# [What you will do]
Word for word and without images, transcribe all of the records.

----------------

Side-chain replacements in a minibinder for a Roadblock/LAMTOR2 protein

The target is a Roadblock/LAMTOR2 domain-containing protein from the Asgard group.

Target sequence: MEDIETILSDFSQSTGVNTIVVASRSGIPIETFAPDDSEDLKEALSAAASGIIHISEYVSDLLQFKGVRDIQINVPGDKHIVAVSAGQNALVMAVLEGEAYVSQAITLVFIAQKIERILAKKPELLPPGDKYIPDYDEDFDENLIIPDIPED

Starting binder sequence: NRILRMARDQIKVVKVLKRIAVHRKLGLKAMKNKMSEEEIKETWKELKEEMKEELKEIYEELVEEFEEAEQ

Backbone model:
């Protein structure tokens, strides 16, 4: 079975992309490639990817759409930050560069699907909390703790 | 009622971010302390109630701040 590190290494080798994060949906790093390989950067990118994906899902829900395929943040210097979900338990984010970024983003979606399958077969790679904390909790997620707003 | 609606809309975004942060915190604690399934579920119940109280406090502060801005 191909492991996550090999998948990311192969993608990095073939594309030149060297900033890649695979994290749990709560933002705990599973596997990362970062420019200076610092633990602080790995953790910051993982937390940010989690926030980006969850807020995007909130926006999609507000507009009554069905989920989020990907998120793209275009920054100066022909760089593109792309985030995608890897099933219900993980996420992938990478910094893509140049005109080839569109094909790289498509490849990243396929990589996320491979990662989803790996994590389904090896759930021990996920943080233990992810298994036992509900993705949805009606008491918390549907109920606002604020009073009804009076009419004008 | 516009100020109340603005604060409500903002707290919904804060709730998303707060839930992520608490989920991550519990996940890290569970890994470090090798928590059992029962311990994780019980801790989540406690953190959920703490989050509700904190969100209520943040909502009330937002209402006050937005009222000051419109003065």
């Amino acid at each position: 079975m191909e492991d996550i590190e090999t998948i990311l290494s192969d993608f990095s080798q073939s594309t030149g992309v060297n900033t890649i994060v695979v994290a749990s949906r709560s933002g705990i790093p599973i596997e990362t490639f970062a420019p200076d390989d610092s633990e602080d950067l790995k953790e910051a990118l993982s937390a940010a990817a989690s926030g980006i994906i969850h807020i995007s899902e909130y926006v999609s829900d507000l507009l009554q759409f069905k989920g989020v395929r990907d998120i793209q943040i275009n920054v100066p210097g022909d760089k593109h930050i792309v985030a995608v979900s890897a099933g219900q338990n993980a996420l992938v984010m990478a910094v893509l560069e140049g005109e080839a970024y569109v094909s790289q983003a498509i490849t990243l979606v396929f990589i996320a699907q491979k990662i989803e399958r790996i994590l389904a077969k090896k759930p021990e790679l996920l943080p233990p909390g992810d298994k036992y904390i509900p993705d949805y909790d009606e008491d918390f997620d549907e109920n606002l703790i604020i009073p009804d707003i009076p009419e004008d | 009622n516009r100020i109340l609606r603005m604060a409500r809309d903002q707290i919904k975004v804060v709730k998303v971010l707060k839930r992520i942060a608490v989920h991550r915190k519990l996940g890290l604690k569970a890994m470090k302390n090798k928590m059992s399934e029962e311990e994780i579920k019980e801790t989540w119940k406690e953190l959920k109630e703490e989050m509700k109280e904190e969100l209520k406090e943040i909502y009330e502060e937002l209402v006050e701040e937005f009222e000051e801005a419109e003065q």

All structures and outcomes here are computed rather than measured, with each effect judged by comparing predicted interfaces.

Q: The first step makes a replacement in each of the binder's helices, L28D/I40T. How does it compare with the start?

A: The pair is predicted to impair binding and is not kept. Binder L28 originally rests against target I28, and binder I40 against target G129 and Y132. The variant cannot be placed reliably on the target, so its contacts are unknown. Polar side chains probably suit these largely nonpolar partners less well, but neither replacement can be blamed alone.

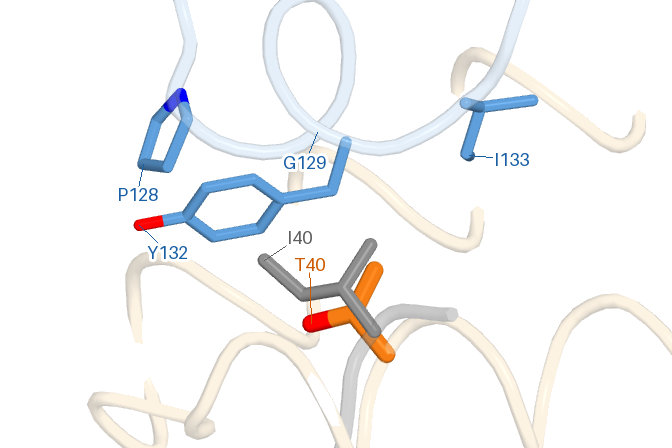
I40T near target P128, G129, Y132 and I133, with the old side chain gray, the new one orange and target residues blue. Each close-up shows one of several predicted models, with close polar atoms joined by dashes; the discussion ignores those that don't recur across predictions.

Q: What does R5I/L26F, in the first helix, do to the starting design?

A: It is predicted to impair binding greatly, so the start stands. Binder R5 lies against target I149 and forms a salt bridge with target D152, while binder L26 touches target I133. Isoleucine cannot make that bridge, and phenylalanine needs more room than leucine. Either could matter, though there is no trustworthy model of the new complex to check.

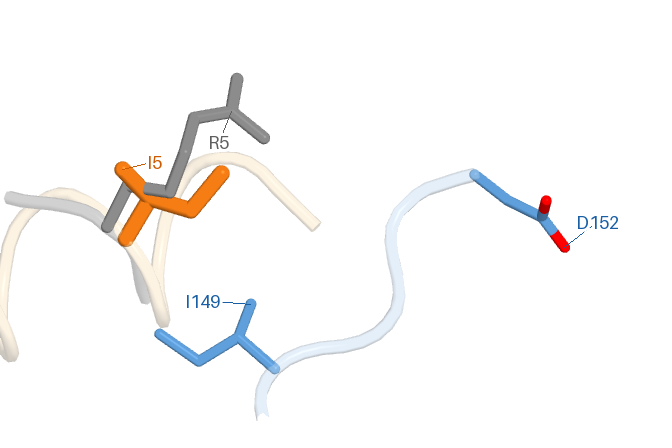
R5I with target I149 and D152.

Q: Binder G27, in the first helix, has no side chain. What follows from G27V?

----------------

# [Answer to this task]
Side-chain replacements in a minibinder for a Roadblock/LAMTOR2 protein

The target is a Roadblock/LAMTOR2 domain-containing protein from the Asgard group.

Target sequence: MEDIETILSDFSQSTGVNTIVVASRSGIPIETFAPDDSEDLKEALSAAASGIIHISEYVSDLLQFKGVRDIQINVPGDKHIVAVSAGQNALVMAVLEGEAYVSQAITLVFIAQKIERILAKKPELLPPGDKYIPDYDEDFDENLIIPDIPED

Starting binder sequence: NRILRMARDQIKVVKVLKRIAVHRKLGLKAMKNKMSEEEIKETWKELKEEMKEELKEIYEELVEEFEEAEQ

Backbone model:
């Protein structure tokens, strides 16, 4: 079975992309490639990817759409930050560069699907909390703790 | 009622971010302390109630701040 590190290494080798994060949906790093390989950067990118994906899902829900395929943040210097979900338990984010970024983003979606399958077969790679904390909790997620707003 | 609606809309975004942060915190604690399934579920119940109280406090502060801005 191909492991996550090999998948990311192969993608990095073939594309030149060297900033890649695979994290749990709560933002705990599973596997990362970062420019200076610092633990602080790995953790910051993982937390940010989690926030980006969850807020995007909130926006999609507000507009009554069905989920989020990907998120793209275009920054100066022909760089593109792309985030995608890897099933219900993980996420992938990478910094893509140049005109080839569109094909790289498509490849990243396929990589996320491979990662989803790996994590389904090896759930021990996920943080233990992810298994036992509900993705949805009606008491918390549907109920606002604020009073009804009076009419004008 | 516009100020109340603005604060409500903002707290919904804060709730998303707060839930992520608490989920991550519990996940890290569970890994470090090798928590059992029962311990994780019980801790989540406690953190959920703490989050509700904190969100209520943040909502009330937002209402006050937005009222000051419109003065």
């Amino acid at each position: 079975m191909e492991d996550i590190e090999t998948i990311l290494s192969d993608f990095s080798q073939s594309t030149g992309v060297n900033t890649i994060v695979v994290a749990s949906r709560s933002g705990i790093p599973i596997e990362t490639f970062a420019p200076d390989d610092s633990e602080d950067l790995k953790e910051a990118l993982s937390a940010a990817a989690s926030g980006i994906i969850h807020i995007s899902e909130y926006v999609s829900d507000l507009l009554q759409f069905k989920g989020v395929r990907d998120i793209q943040i275009n920054v100066p210097g022909d760089k593109h930050i792309v985030a995608v979900s890897a099933g219900q338990n993980a996420l992938v984010m990478a910094v893509l560069e140049g005109e080839a970024y569109v094909s790289q983003a498509i490849t990243l979606v396929f990589i996320a699907q491979k990662i989803e399958r790996i994590l389904a077969k090896k759930p021990e790679l996920l943080p233990p909390g992810d298994k036992y904390i509900p993705d949805y909790d009606e008491d918390f997620d549907e109920n606002l703790i604020i009073p009804d707003i009076p009419e004008d | 009622n516009r100020i109340l609606r603005m604060a409500r809309d903002q707290i919904k975004v804060v709730k998303v971010l707060k839930r992520i942060a608490v989920h991550r915190k519990l996940g890290l604690k569970a890994m470090k302390n090798k928590m059992s399934e029962e311990e994780i579920k019980e801790t989540w119940k406690e953190l959920k109630e703490e989050m509700k109280e904190e969100l209520k406090e943040i909502y009330e502060e937002l209402v006050e701040e937005f009222e000051e801005a419109e003065q």

All structures and outcomes here are computed rather than measured, with each effect judged by comparing predicted interfaces.

Q: The first step makes a replacement in each of the binder's helices, L28D/I40T. How does it compare with the start?

A: The pair is predicted to impair binding and is not kept. Binder L28 originally rests against target I28, and binder I40 against target G129 and Y132. The variant cannot be placed reliably on the target, so its contacts are unknown. Polar side chains probably suit these largely nonpolar partners less well, but neither replacement can be blamed alone.

I40T near target P128, G129, Y132 and I133, with the old side chain gray, the new one orange and target residues blue. Each close-up shows one of several predicted models, with close polar atoms joined by dashes; the discussion ignores those that don't recur across predictions.

Q: What does R5I/L26F, in the first helix, do to the starting design?

A: It is predicted to impair binding greatly, so the start stands. Binder R5 lies against target I149 and forms a salt bridge with target D152, while binder L26 touches target I133. Isoleucine cannot make that bridge, and phenylalanine needs more room than leucine. Either could matter, though there is no trustworthy model of the new complex to check.

R5I with target I149 and D152.

Q: Binder G27, in the first helix, has no side chain. What follows from G27V?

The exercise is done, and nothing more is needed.